> What to work on
Copy each line below in which the word "aspartate" occurs.

> Recorded information
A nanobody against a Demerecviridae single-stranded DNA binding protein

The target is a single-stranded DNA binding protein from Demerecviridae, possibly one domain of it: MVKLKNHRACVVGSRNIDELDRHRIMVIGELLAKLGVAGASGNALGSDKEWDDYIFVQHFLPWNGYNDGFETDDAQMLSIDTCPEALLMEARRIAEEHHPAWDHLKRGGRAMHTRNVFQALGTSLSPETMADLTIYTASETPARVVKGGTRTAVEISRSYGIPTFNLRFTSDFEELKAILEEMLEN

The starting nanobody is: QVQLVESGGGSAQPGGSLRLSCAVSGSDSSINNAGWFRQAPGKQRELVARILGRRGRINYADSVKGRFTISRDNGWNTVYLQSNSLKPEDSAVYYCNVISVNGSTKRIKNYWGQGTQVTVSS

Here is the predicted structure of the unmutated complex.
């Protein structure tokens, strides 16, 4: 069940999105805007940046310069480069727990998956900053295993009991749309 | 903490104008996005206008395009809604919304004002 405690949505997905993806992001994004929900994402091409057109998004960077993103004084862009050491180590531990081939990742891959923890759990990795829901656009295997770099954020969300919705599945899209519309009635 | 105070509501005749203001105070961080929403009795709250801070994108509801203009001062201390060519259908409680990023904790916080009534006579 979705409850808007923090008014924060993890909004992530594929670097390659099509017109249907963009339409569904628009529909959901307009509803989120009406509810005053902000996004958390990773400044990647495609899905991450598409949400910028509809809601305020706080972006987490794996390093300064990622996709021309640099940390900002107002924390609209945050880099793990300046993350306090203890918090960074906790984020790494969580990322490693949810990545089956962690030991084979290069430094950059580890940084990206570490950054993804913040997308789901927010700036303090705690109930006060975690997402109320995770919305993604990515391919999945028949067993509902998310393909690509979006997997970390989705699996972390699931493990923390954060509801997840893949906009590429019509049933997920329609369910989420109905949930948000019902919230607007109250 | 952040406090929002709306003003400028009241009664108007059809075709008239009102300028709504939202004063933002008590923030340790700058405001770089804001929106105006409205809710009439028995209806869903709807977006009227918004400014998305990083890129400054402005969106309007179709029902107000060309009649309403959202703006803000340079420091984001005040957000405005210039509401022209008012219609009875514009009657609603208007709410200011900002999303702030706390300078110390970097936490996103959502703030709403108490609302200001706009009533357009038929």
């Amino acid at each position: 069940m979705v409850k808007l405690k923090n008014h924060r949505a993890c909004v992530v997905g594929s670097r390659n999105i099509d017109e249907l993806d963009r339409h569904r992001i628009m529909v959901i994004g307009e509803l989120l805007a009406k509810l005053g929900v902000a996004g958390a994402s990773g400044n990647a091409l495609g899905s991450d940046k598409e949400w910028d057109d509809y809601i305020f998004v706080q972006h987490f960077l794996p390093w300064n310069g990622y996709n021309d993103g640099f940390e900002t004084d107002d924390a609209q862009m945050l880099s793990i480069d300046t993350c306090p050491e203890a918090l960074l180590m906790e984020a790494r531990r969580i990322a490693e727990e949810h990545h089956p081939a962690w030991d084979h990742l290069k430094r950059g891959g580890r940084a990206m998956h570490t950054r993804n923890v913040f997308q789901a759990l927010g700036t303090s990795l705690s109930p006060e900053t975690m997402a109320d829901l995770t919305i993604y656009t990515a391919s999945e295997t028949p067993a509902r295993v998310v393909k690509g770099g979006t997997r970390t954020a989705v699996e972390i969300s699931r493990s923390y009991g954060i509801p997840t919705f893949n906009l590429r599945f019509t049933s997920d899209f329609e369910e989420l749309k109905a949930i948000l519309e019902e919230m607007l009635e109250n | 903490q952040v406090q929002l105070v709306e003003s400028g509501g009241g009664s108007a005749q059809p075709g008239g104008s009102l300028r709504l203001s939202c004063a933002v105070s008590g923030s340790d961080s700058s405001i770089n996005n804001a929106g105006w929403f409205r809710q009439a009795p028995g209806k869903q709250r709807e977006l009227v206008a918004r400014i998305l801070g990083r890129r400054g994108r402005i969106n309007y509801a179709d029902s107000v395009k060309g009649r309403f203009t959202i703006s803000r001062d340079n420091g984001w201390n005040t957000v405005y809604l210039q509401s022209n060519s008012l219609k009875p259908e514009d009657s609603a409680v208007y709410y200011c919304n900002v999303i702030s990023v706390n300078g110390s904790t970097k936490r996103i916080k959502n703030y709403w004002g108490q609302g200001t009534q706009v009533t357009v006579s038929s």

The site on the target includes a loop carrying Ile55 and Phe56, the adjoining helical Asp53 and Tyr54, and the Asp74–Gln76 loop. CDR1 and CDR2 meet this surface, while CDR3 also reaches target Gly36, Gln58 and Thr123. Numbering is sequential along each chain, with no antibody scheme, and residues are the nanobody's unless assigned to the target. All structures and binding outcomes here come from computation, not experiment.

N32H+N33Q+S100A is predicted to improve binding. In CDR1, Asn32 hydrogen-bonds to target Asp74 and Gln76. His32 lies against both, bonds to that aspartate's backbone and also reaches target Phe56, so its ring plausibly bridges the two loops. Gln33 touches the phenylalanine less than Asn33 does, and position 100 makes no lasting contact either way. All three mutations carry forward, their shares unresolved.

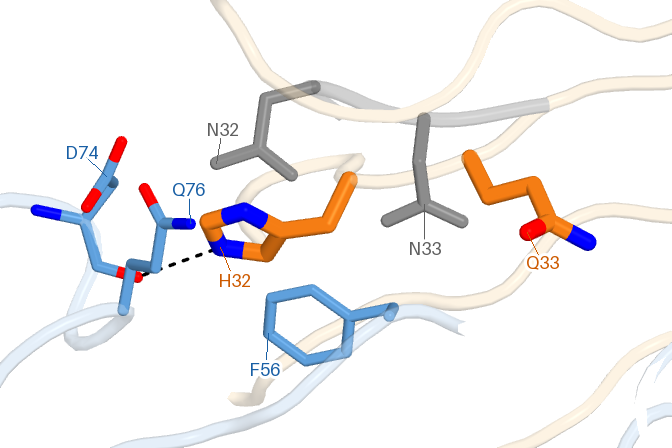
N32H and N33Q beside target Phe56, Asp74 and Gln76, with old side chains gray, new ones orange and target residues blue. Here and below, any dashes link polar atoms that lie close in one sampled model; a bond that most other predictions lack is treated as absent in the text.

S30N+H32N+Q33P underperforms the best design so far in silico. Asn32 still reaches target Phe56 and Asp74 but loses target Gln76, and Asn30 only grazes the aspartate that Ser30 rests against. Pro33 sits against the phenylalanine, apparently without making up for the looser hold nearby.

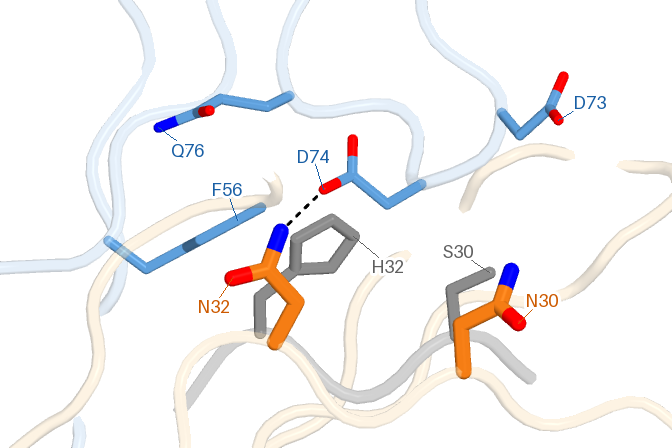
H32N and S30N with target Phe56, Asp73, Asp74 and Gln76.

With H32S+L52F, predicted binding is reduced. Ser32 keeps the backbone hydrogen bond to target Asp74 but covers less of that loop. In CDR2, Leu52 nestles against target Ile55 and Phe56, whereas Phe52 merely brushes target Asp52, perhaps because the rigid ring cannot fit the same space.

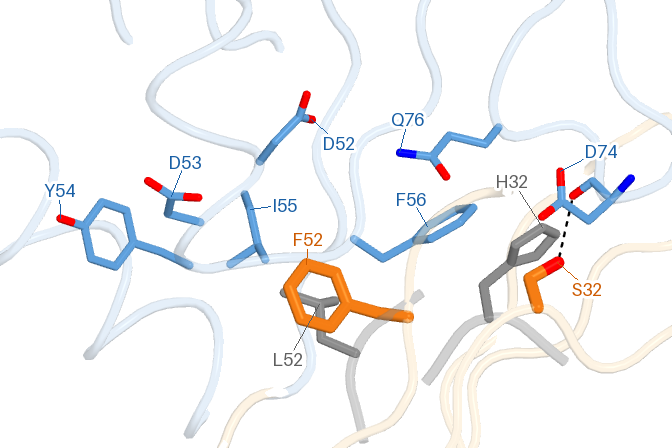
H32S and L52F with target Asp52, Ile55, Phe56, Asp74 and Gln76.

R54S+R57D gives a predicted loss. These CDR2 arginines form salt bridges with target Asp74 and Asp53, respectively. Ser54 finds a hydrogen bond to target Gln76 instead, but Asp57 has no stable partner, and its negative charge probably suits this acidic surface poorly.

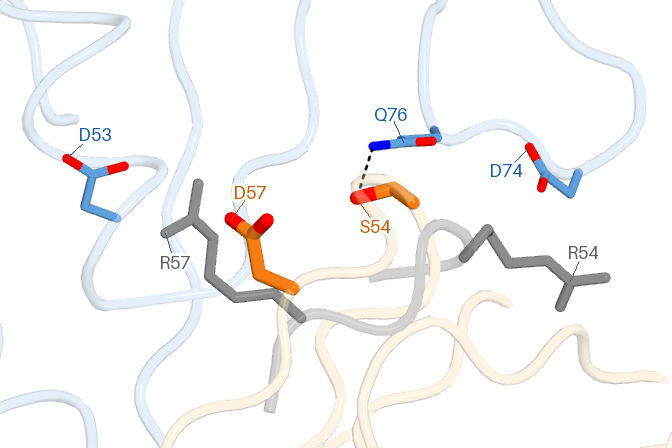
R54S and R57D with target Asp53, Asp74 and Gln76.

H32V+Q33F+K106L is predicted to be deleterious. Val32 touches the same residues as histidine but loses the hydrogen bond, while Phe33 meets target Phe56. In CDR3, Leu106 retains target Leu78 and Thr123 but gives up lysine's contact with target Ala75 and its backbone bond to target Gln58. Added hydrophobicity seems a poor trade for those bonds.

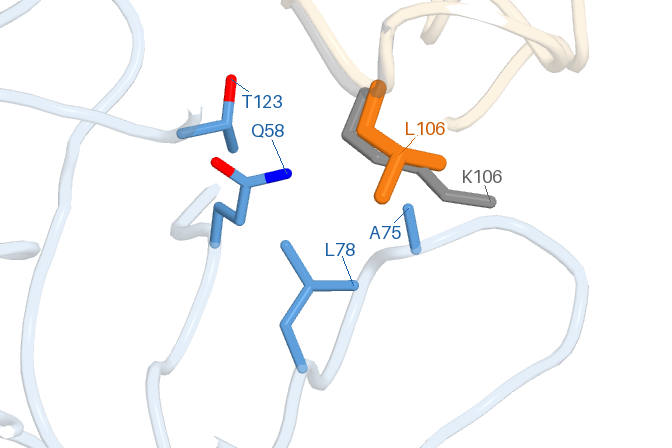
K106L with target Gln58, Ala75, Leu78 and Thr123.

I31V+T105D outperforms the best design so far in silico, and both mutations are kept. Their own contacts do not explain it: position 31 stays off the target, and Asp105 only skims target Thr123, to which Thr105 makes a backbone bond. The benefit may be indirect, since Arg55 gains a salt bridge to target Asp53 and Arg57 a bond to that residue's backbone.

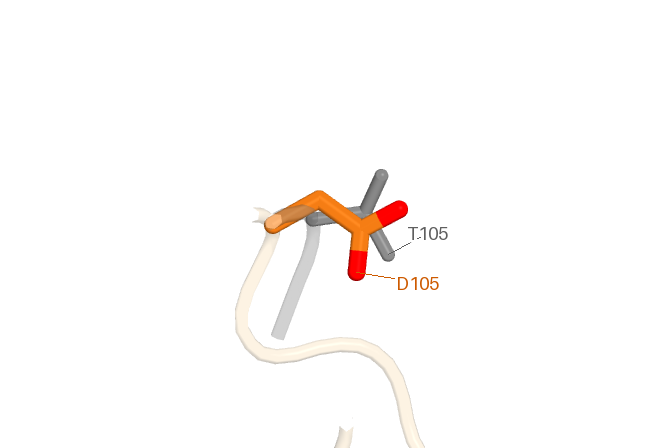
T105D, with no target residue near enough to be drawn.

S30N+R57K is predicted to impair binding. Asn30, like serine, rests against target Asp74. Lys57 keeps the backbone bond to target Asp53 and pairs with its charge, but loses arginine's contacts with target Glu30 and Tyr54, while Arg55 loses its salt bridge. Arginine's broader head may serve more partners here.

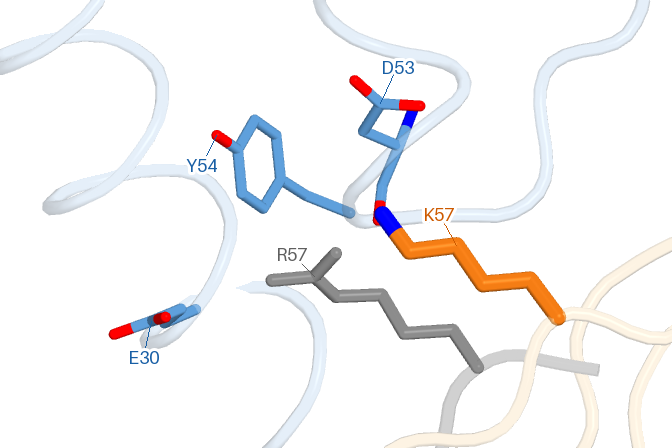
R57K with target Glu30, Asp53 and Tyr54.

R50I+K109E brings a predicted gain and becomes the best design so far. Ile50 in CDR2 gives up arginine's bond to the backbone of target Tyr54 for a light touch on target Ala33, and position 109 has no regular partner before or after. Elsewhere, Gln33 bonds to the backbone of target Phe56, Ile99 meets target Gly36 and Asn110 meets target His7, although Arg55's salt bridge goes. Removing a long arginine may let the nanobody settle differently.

* * *

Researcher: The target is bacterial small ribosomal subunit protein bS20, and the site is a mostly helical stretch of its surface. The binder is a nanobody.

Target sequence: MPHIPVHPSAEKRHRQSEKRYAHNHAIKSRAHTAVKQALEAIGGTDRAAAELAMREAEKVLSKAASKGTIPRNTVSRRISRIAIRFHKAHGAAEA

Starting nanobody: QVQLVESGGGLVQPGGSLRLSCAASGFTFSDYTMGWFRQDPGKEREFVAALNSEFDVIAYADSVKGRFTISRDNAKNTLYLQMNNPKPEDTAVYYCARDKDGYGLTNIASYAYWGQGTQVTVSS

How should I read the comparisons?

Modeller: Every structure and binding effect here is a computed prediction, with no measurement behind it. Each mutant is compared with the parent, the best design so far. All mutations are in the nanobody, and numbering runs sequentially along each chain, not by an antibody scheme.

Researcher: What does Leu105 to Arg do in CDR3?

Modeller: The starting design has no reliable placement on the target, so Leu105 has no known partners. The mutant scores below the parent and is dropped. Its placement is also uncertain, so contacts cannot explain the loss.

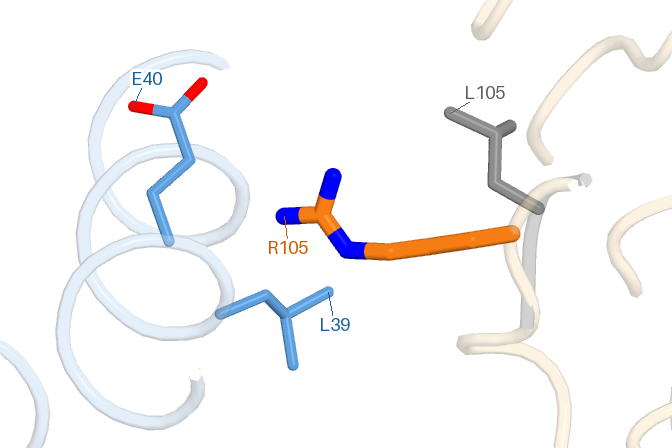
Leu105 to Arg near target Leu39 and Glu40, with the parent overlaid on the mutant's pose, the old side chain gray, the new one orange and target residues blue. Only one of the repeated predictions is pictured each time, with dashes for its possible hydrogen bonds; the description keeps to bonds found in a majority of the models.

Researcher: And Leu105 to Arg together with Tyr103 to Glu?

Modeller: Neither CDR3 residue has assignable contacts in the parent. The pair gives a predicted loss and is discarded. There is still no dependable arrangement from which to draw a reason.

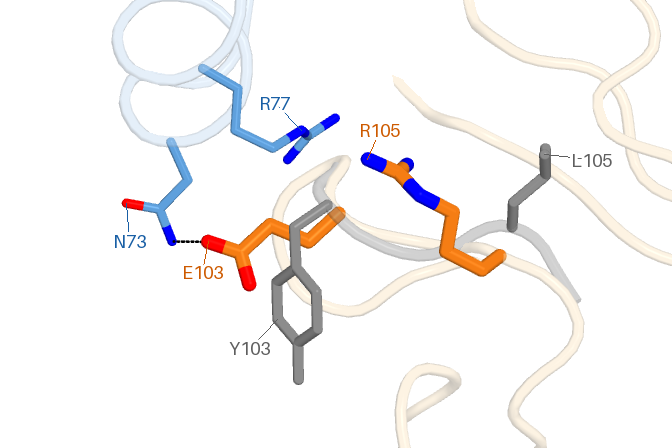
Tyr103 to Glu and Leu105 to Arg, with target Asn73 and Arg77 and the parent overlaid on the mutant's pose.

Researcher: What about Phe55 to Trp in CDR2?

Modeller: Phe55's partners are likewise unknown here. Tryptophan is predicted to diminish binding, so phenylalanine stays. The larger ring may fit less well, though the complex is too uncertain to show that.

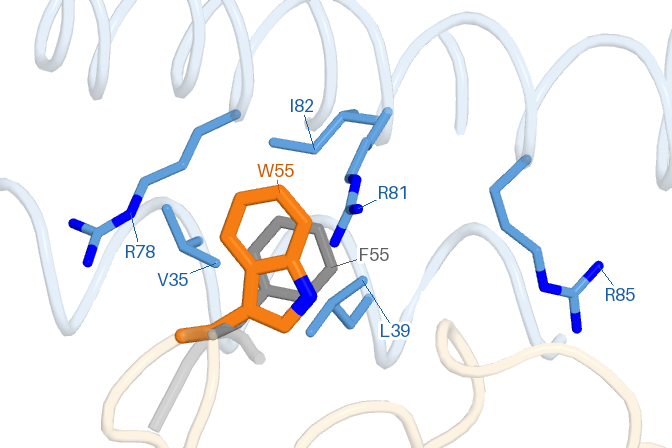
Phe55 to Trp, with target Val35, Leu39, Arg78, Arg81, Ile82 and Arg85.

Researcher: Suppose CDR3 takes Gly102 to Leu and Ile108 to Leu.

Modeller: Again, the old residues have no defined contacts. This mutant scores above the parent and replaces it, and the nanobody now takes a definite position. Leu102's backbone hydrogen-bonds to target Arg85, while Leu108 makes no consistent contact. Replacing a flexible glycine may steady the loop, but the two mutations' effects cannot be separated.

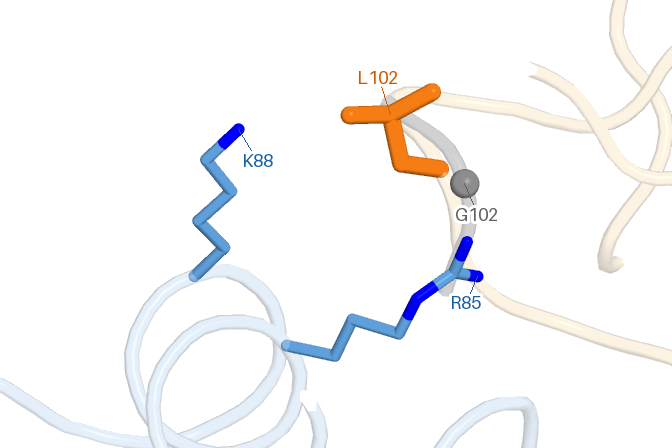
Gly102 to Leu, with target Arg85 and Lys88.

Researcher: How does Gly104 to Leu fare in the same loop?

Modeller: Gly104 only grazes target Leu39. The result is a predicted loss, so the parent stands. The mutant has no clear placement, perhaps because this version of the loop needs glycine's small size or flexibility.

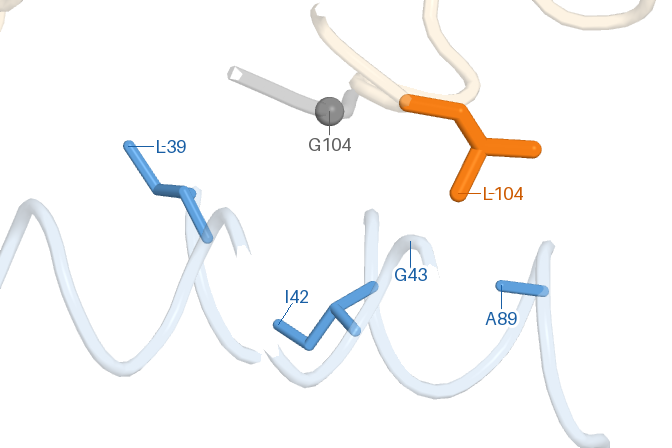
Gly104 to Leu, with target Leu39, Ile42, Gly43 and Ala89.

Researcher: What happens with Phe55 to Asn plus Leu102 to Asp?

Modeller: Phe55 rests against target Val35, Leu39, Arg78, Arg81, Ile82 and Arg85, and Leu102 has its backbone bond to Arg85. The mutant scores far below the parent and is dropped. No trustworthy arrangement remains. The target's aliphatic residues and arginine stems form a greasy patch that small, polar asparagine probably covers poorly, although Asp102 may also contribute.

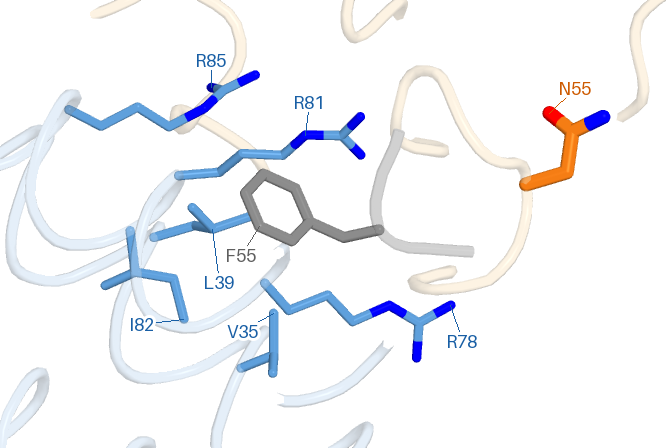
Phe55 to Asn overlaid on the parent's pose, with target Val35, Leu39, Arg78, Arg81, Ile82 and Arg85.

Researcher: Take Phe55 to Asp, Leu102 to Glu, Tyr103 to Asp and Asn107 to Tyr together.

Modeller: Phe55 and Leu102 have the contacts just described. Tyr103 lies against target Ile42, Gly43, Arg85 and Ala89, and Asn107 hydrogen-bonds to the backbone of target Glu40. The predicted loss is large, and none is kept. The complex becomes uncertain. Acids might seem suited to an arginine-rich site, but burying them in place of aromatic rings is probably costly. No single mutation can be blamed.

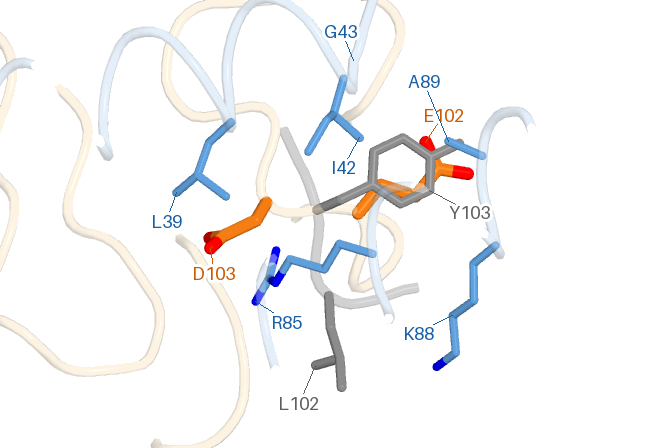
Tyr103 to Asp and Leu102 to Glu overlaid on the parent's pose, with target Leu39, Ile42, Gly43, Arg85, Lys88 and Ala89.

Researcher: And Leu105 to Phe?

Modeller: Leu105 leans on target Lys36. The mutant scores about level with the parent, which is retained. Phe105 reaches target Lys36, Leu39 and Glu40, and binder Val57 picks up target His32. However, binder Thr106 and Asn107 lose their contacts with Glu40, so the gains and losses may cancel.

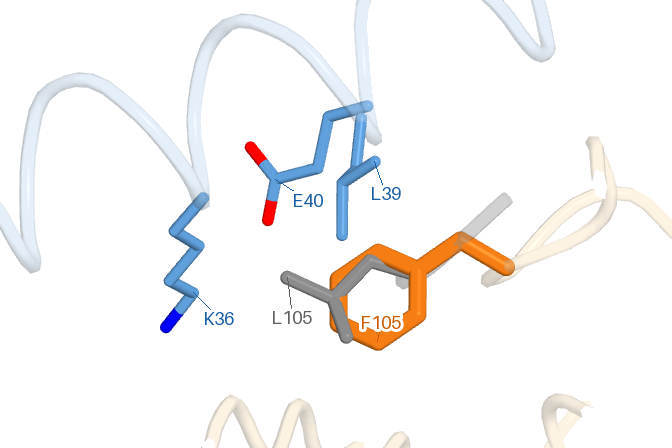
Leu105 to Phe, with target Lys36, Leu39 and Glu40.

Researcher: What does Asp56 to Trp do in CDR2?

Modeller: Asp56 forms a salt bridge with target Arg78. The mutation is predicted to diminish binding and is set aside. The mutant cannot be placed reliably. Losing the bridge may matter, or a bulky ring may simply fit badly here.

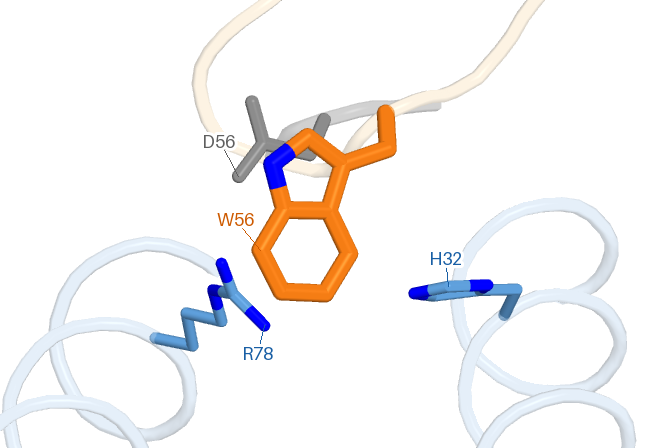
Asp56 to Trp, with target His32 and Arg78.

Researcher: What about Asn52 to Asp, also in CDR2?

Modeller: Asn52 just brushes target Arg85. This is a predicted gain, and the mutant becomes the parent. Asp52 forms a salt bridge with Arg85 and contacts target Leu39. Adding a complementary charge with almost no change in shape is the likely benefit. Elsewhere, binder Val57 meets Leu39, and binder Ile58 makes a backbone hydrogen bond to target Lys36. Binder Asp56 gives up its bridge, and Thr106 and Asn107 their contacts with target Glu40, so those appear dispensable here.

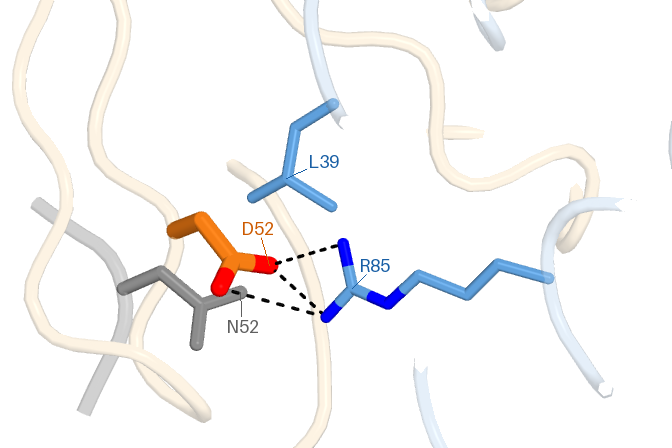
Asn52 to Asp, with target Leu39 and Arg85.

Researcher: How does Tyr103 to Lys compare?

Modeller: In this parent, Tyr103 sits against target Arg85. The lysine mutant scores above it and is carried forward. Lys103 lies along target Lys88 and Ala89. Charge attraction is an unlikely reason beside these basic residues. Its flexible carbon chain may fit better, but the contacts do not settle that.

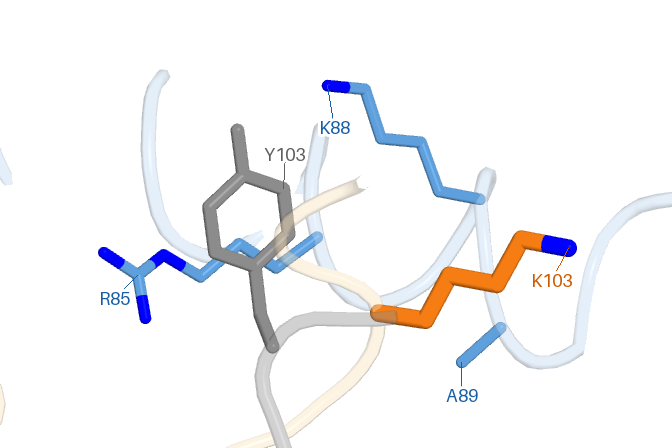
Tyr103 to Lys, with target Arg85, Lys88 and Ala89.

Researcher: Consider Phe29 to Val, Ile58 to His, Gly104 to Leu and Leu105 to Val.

> Solution for this exercise
N32H+N33Q+S100A is predicted to improve binding. In CDR1, Asn32 hydrogen-bonds to target Asp74 and Gln76. His32 lies against both, bonds to that aspartate's backbone and also reaches target Phe56, so its ring plausibly bridges the two loops. Gln33 touches the phenylalanine less than Asn33 does, and position 100 makes no lasting contact either way. All three mutations carry forward, their shares unresolved.
S30N+H32N+Q33P underperforms the best design so far in silico. Asn32 still reaches target Phe56 and Asp74 but loses target Gln76, and Asn30 only grazes the aspartate that Ser30 rests against. Pro33 sits against the phenylalanine, apparently without making up for the looser hold nearby.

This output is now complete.